• **SUPPLIED ENTRIES**
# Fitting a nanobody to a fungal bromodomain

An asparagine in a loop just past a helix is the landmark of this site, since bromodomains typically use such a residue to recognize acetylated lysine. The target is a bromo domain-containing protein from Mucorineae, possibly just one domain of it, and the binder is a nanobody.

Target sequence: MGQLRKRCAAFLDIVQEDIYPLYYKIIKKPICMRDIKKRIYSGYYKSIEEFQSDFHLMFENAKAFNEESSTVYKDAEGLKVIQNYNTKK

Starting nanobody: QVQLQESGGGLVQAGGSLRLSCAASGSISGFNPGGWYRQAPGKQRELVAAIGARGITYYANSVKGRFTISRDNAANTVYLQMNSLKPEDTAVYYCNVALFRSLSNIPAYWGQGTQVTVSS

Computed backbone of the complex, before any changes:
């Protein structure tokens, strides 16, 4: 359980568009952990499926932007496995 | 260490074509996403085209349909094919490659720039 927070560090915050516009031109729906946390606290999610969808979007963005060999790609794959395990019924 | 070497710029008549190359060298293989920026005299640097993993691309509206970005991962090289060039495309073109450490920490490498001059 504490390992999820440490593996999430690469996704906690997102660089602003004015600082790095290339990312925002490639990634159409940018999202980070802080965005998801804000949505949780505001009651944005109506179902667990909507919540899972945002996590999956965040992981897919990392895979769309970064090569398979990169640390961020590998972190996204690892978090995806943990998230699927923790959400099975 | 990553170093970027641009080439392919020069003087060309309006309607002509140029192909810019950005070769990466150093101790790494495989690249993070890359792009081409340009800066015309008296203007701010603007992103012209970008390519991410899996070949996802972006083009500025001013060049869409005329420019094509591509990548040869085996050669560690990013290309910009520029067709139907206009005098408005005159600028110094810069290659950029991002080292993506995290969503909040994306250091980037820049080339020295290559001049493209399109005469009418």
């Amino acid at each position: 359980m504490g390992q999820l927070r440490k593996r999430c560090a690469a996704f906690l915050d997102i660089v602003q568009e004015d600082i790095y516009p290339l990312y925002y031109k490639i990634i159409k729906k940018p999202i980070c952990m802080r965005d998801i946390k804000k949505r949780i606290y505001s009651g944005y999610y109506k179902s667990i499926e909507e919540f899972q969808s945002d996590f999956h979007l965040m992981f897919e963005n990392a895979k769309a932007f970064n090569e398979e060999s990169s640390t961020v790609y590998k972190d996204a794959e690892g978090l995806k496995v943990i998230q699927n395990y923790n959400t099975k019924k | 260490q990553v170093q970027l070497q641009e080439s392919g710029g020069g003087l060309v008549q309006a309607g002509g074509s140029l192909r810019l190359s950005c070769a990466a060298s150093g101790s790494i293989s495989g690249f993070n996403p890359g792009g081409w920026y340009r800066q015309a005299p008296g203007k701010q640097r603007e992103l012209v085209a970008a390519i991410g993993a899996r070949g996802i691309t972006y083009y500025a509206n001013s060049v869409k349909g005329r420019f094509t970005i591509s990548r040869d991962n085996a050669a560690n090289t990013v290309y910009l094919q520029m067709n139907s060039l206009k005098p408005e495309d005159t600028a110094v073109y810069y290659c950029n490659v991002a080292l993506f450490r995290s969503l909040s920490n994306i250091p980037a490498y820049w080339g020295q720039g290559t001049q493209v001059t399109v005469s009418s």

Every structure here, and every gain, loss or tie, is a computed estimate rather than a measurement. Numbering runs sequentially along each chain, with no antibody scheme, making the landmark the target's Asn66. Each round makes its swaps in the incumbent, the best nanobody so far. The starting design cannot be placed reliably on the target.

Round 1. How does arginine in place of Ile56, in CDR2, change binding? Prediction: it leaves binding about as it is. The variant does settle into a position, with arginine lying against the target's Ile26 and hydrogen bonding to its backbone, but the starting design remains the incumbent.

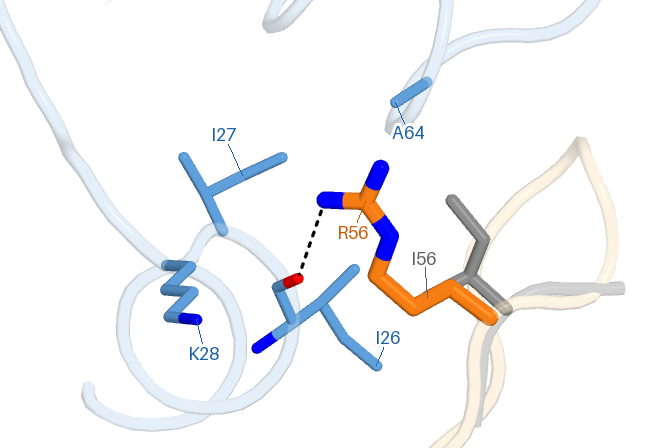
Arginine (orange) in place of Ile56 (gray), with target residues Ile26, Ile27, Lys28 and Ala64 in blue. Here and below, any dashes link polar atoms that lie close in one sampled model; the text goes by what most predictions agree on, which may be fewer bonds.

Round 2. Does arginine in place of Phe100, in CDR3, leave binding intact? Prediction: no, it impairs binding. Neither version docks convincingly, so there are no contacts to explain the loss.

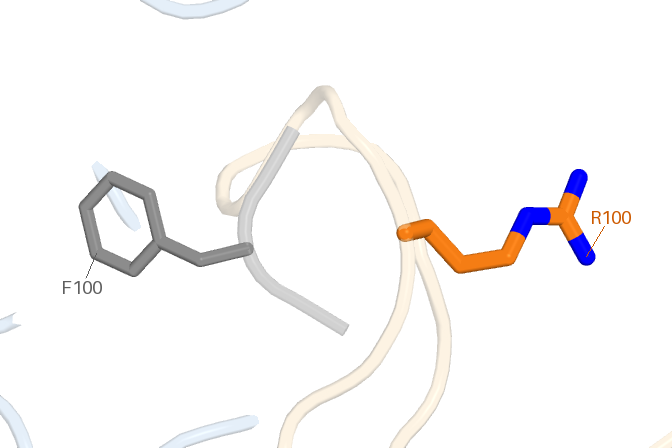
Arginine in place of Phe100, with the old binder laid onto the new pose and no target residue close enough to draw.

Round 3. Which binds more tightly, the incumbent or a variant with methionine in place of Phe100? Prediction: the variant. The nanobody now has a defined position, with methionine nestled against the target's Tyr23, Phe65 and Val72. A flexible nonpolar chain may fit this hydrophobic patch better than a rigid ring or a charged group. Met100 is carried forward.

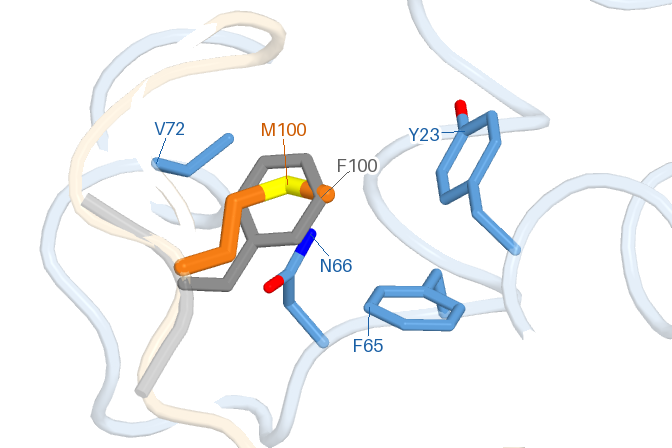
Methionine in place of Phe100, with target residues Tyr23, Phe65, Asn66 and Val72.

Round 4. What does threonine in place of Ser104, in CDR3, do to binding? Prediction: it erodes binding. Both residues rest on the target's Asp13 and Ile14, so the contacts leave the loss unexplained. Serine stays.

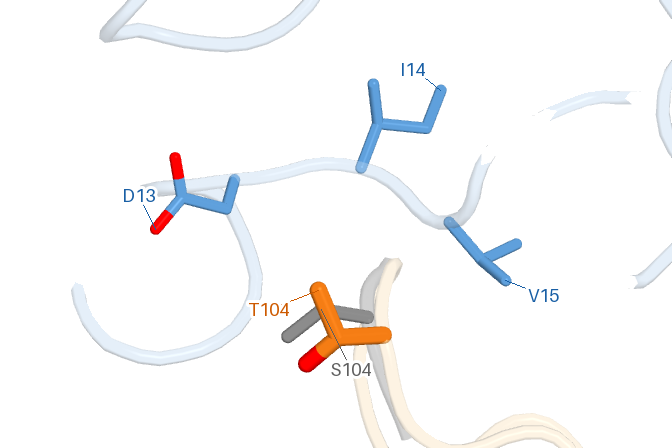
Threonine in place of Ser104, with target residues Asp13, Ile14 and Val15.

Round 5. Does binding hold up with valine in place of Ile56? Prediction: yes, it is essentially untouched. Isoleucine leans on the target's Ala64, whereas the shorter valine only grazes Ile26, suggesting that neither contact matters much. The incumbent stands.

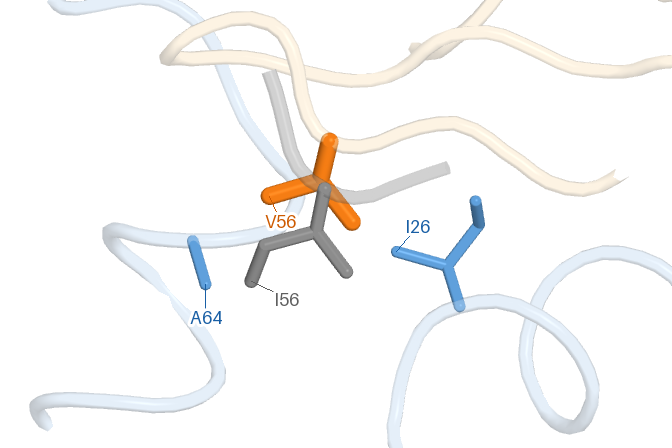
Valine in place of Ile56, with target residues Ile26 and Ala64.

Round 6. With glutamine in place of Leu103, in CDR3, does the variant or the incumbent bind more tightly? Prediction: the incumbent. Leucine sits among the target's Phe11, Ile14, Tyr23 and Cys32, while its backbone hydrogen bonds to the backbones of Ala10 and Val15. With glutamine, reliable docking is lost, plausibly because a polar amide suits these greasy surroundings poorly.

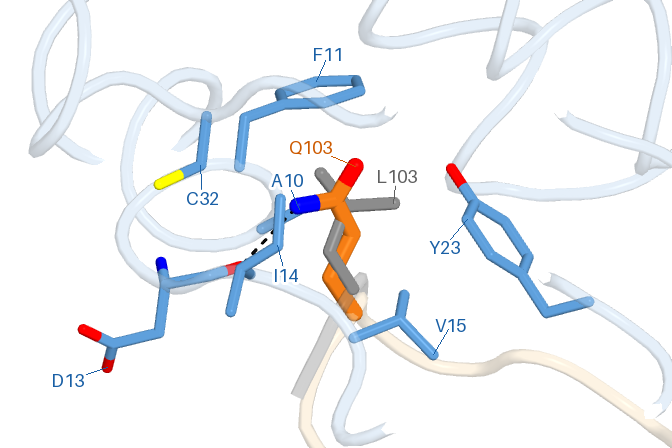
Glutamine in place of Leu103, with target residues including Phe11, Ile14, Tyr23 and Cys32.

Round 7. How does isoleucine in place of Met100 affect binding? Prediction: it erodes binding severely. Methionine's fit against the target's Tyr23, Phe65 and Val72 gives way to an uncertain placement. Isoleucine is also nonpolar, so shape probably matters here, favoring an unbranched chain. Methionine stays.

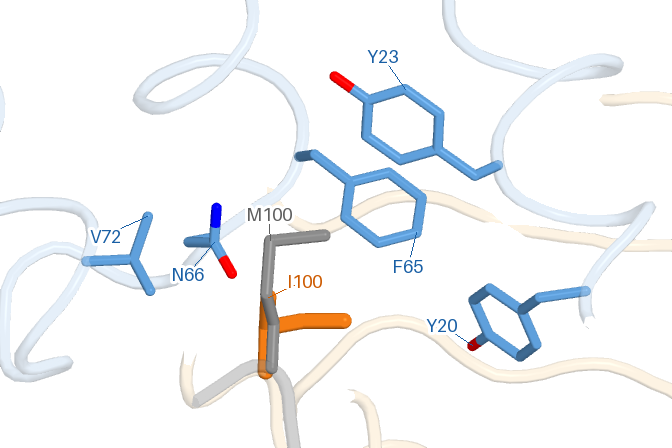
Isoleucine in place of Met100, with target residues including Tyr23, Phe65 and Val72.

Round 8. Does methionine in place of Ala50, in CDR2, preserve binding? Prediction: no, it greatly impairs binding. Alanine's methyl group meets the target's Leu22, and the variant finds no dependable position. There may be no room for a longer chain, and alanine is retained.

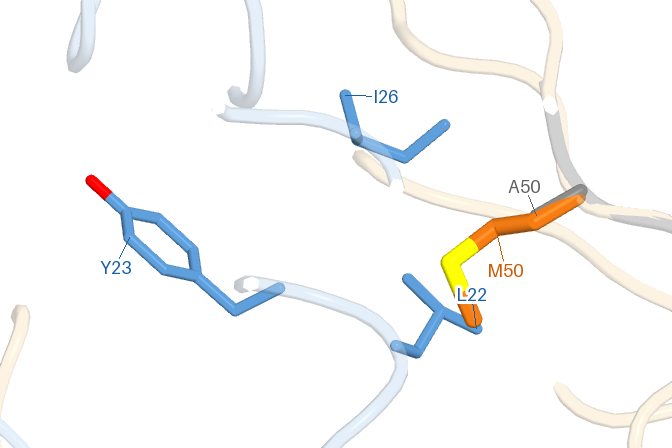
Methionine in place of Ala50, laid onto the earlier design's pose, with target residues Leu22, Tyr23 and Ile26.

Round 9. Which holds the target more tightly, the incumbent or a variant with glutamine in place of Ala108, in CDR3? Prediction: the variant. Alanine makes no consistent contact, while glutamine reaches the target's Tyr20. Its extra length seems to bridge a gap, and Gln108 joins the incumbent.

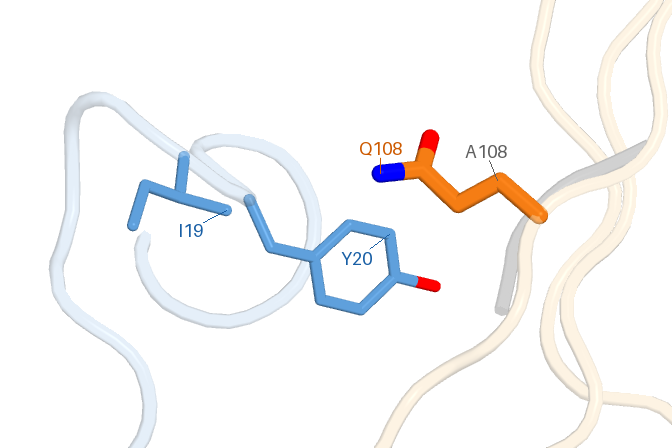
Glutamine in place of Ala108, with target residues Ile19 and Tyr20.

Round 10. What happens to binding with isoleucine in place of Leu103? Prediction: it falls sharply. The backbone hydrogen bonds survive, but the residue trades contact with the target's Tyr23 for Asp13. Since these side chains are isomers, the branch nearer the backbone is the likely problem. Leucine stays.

• **TASK DIRECTIONS**
Exactly as written, return each line above and leave the pictures behind.

• **REPLY TO THE EXERCISE**
# Fitting a nanobody to a fungal bromodomain

An asparagine in a loop just past a helix is the landmark of this site, since bromodomains typically use such a residue to recognize acetylated lysine. The target is a bromo domain-containing protein from Mucorineae, possibly just one domain of it, and the binder is a nanobody.

Target sequence: MGQLRKRCAAFLDIVQEDIYPLYYKIIKKPICMRDIKKRIYSGYYKSIEEFQSDFHLMFENAKAFNEESSTVYKDAEGLKVIQNYNTKK

Starting nanobody: QVQLQESGGGLVQAGGSLRLSCAASGSISGFNPGGWYRQAPGKQRELVAAIGARGITYYANSVKGRFTISRDNAANTVYLQMNSLKPEDTAVYYCNVALFRSLSNIPAYWGQGTQVTVSS

Computed backbone of the complex, before any changes:
């Protein structure tokens, strides 16, 4: 359980568009952990499926932007496995 | 260490074509996403085209349909094919490659720039 927070560090915050516009031109729906946390606290999610969808979007963005060999790609794959395990019924 | 070497710029008549190359060298293989920026005299640097993993691309509206970005991962090289060039495309073109450490920490490498001059 504490390992999820440490593996999430690469996704906690997102660089602003004015600082790095290339990312925002490639990634159409940018999202980070802080965005998801804000949505949780505001009651944005109506179902667990909507919540899972945002996590999956965040992981897919990392895979769309970064090569398979990169640390961020590998972190996204690892978090995806943990998230699927923790959400099975 | 990553170093970027641009080439392919020069003087060309309006309607002509140029192909810019950005070769990466150093101790790494495989690249993070890359792009081409340009800066015309008296203007701010603007992103012209970008390519991410899996070949996802972006083009500025001013060049869409005329420019094509591509990548040869085996050669560690990013290309910009520029067709139907206009005098408005005159600028110094810069290659950029991002080292993506995290969503909040994306250091980037820049080339020295290559001049493209399109005469009418």
């Amino acid at each position: 359980m504490g390992q999820l927070r440490k593996r999430c560090a690469a996704f906690l915050d997102i660089v602003q568009e004015d600082i790095y516009p290339l990312y925002y031109k490639i990634i159409k729906k940018p999202i980070c952990m802080r965005d998801i946390k804000k949505r949780i606290y505001s009651g944005y999610y109506k179902s667990i499926e909507e919540f899972q969808s945002d996590f999956h979007l965040m992981f897919e963005n990392a895979k769309a932007f970064n090569e398979e060999s990169s640390t961020v790609y590998k972190d996204a794959e690892g978090l995806k496995v943990i998230q699927n395990y923790n959400t099975k019924k | 260490q990553v170093q970027l070497q641009e080439s392919g710029g020069g003087l060309v008549q309006a309607g002509g074509s140029l192909r810019l190359s950005c070769a990466a060298s150093g101790s790494i293989s495989g690249f993070n996403p890359g792009g081409w920026y340009r800066q015309a005299p008296g203007k701010q640097r603007e992103l012209v085209a970008a390519i991410g993993a899996r070949g996802i691309t972006y083009y500025a509206n001013s060049v869409k349909g005329r420019f094509t970005i591509s990548r040869d991962n085996a050669a560690n090289t990013v290309y910009l094919q520029m067709n139907s060039l206009k005098p408005e495309d005159t600028a110094v073109y810069y290659c950029n490659v991002a080292l993506f450490r995290s969503l909040s920490n994306i250091p980037a490498y820049w080339g020295q720039g290559t001049q493209v001059t399109v005469s009418s």

Every structure here, and every gain, loss or tie, is a computed estimate rather than a measurement. Numbering runs sequentially along each chain, with no antibody scheme, making the landmark the target's Asn66. Each round makes its swaps in the incumbent, the best nanobody so far. The starting design cannot be placed reliably on the target.

Round 1. How does arginine in place of Ile56, in CDR2, change binding? Prediction: it leaves binding about as it is. The variant does settle into a position, with arginine lying against the target's Ile26 and hydrogen bonding to its backbone, but the starting design remains the incumbent.

Arginine (orange) in place of Ile56 (gray), with target residues Ile26, Ile27, Lys28 and Ala64 in blue. Here and below, any dashes link polar atoms that lie close in one sampled model; the text goes by what most predictions agree on, which may be fewer bonds.

Round 2. Does arginine in place of Phe100, in CDR3, leave binding intact? Prediction: no, it impairs binding. Neither version docks convincingly, so there are no contacts to explain the loss.

Arginine in place of Phe100, with the old binder laid onto the new pose and no target residue close enough to draw.

Round 3. Which binds more tightly, the incumbent or a variant with methionine in place of Phe100? Prediction: the variant. The nanobody now has a defined position, with methionine nestled against the target's Tyr23, Phe65 and Val72. A flexible nonpolar chain may fit this hydrophobic patch better than a rigid ring or a charged group. Met100 is carried forward.

Methionine in place of Phe100, with target residues Tyr23, Phe65, Asn66 and Val72.

Round 4. What does threonine in place of Ser104, in CDR3, do to binding? Prediction: it erodes binding. Both residues rest on the target's Asp13 and Ile14, so the contacts leave the loss unexplained. Serine stays.

Threonine in place of Ser104, with target residues Asp13, Ile14 and Val15.

Round 5. Does binding hold up with valine in place of Ile56? Prediction: yes, it is essentially untouched. Isoleucine leans on the target's Ala64, whereas the shorter valine only grazes Ile26, suggesting that neither contact matters much. The incumbent stands.

Valine in place of Ile56, with target residues Ile26 and Ala64.

Round 6. With glutamine in place of Leu103, in CDR3, does the variant or the incumbent bind more tightly? Prediction: the incumbent. Leucine sits among the target's Phe11, Ile14, Tyr23 and Cys32, while its backbone hydrogen bonds to the backbones of Ala10 and Val15. With glutamine, reliable docking is lost, plausibly because a polar amide suits these greasy surroundings poorly.

Glutamine in place of Leu103, with target residues including Phe11, Ile14, Tyr23 and Cys32.

Round 7. How does isoleucine in place of Met100 affect binding? Prediction: it erodes binding severely. Methionine's fit against the target's Tyr23, Phe65 and Val72 gives way to an uncertain placement. Isoleucine is also nonpolar, so shape probably matters here, favoring an unbranched chain. Methionine stays.

Isoleucine in place of Met100, with target residues including Tyr23, Phe65 and Val72.

Round 8. Does methionine in place of Ala50, in CDR2, preserve binding? Prediction: no, it greatly impairs binding. Alanine's methyl group meets the target's Leu22, and the variant finds no dependable position. There may be no room for a longer chain, and alanine is retained.

Methionine in place of Ala50, laid onto the earlier design's pose, with target residues Leu22, Tyr23 and Ile26.

Round 9. Which holds the target more tightly, the incumbent or a variant with glutamine in place of Ala108, in CDR3? Prediction: the variant. Alanine makes no consistent contact, while glutamine reaches the target's Tyr20. Its extra length seems to bridge a gap, and Gln108 joins the incumbent.

Glutamine in place of Ala108, with target residues Ile19 and Tyr20.

Round 10. What happens to binding with isoleucine in place of Leu103? Prediction: it falls sharply. The backbone hydrogen bonds survive, but the residue trades contact with the target's Tyr23 for Asp13. Since these side chains are isomers, the branch nearer the backbone is the likely problem. Leucine stays.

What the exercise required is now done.